What we then said also applies here.
I recapitulate: It is evident, and we should so hold, that by the enactment in 1916 of the amendment to Article 26, Articles for the Government of the Navy, Congress intended to, and did, grant to the Secretary of the Navy authority to designate separate and *137detached commands which should have power to convene special courts-martial. That, subsequent to that enactment, the Secretary of the Navy construed the enactment as granting that power and acted accordingly until 1950 when the Uniform Code of Military Justice was enacted. That the Uniform Code of Military Justice effectively re-enacted such provisions of Article 26 and thereby recognized and ratified the prior interpretation of the Secretary of the Navy. That the action of the Secretary of the Navy in establishing a category of separate or detached commands is in substantial compliance with Article 23 (a) (7), Uniform Code of Military Justice. That the action of the Commanding General, Force Troops, in designating the 2d Bridge Company as a separate and detached command, is a substantial compliance with the directive of the Secretary of the Navy. Therefore, the Commanding Officer of the 2d Bridge Company was authorized to convene special courts-martial under Article 23(a) (7) of the Uniform Code of Military Justice.

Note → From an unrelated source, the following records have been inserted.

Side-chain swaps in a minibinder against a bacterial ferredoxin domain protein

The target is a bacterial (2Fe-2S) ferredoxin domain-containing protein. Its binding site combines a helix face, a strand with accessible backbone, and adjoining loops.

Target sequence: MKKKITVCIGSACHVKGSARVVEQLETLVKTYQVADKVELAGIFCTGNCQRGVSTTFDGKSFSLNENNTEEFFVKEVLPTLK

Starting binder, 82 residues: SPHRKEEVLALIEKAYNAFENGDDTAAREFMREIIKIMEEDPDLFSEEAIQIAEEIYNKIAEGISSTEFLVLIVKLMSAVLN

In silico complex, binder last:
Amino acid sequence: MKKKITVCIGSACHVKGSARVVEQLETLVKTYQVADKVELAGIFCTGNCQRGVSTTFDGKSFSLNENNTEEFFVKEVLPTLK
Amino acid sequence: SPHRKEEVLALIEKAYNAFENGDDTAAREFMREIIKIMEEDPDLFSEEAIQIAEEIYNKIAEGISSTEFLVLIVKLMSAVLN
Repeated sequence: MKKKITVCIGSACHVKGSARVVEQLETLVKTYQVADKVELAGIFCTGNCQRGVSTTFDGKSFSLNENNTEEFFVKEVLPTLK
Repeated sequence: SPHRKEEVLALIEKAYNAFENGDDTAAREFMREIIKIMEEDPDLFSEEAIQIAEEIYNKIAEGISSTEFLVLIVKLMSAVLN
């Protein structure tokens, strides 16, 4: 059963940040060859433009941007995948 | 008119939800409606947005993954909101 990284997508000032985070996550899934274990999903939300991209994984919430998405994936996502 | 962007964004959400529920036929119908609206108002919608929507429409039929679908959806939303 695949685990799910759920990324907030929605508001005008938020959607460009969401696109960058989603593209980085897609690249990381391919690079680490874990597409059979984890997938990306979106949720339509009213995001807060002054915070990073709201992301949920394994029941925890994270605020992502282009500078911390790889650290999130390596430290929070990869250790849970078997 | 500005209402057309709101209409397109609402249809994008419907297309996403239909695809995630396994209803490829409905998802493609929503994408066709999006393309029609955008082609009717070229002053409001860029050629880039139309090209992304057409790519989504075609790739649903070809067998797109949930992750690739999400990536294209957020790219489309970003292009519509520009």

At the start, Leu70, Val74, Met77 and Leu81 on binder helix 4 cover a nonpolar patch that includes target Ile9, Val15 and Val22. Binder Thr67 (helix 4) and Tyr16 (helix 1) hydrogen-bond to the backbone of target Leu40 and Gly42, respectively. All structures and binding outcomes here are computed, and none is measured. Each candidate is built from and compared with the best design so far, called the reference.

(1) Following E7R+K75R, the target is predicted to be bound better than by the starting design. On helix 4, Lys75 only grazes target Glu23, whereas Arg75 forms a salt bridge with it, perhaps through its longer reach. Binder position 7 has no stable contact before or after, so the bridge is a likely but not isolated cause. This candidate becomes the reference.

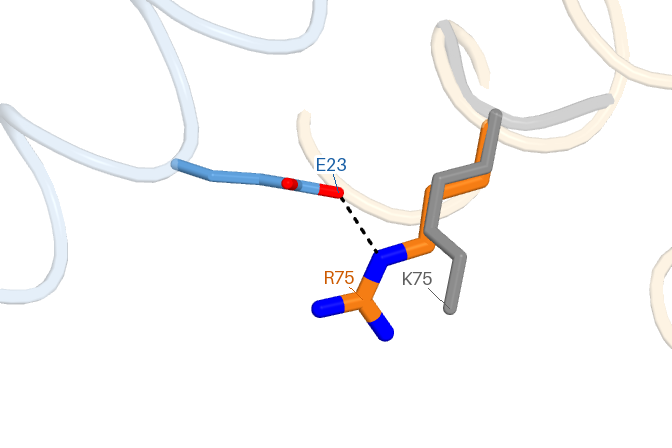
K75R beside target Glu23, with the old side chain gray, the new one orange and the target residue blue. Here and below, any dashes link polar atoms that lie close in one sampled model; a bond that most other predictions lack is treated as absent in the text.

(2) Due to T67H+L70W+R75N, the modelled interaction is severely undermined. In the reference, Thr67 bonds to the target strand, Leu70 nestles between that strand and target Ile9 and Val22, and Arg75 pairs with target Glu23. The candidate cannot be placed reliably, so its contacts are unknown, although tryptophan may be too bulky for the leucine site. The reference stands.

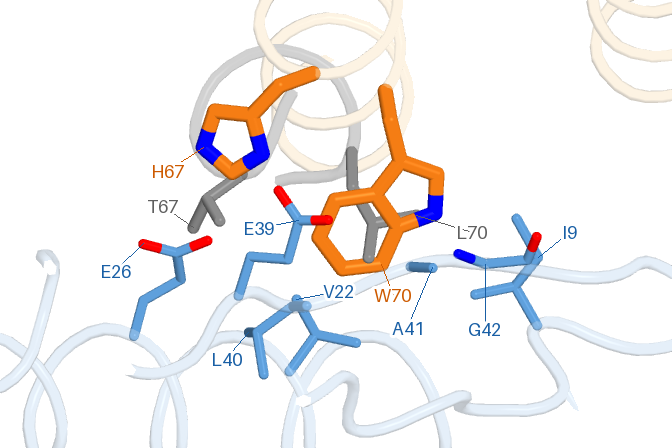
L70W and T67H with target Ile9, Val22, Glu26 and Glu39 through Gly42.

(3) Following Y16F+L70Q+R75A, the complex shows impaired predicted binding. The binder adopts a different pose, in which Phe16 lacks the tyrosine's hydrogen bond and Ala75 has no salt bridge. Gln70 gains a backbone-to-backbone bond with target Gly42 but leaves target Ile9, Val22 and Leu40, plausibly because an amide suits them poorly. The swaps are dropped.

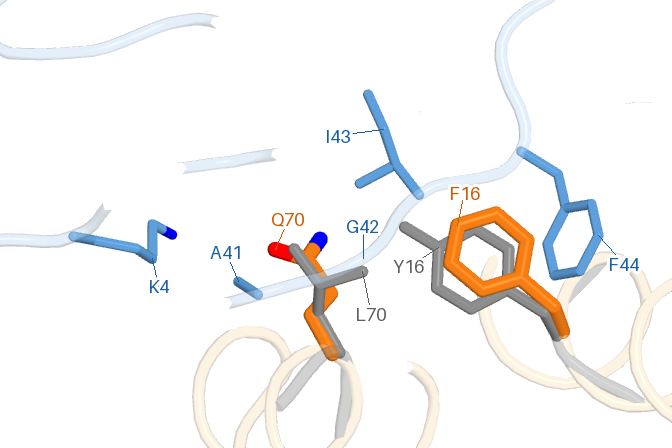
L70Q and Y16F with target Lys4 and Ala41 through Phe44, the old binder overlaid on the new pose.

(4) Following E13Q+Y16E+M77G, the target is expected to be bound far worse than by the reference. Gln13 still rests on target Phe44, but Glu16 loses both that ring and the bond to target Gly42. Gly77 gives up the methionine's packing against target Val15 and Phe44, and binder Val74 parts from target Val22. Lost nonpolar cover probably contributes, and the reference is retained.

In my view, therefore, the petition for reconsideration should be granted.
In fairness, it should be noted that the Government’s brief, on the original petition for grant of review, did go on to outline, as an alternative approach, the application of departmental regulations in vesting special court-martial jurisdiction in the case at bar under Article 23 (a) (7). In any event, however, the matter was presented with such emphasis on sub-paragraphs (5) and (6), that this Court gave primary attention to them rather than the application of the regulations under subparagraph (7).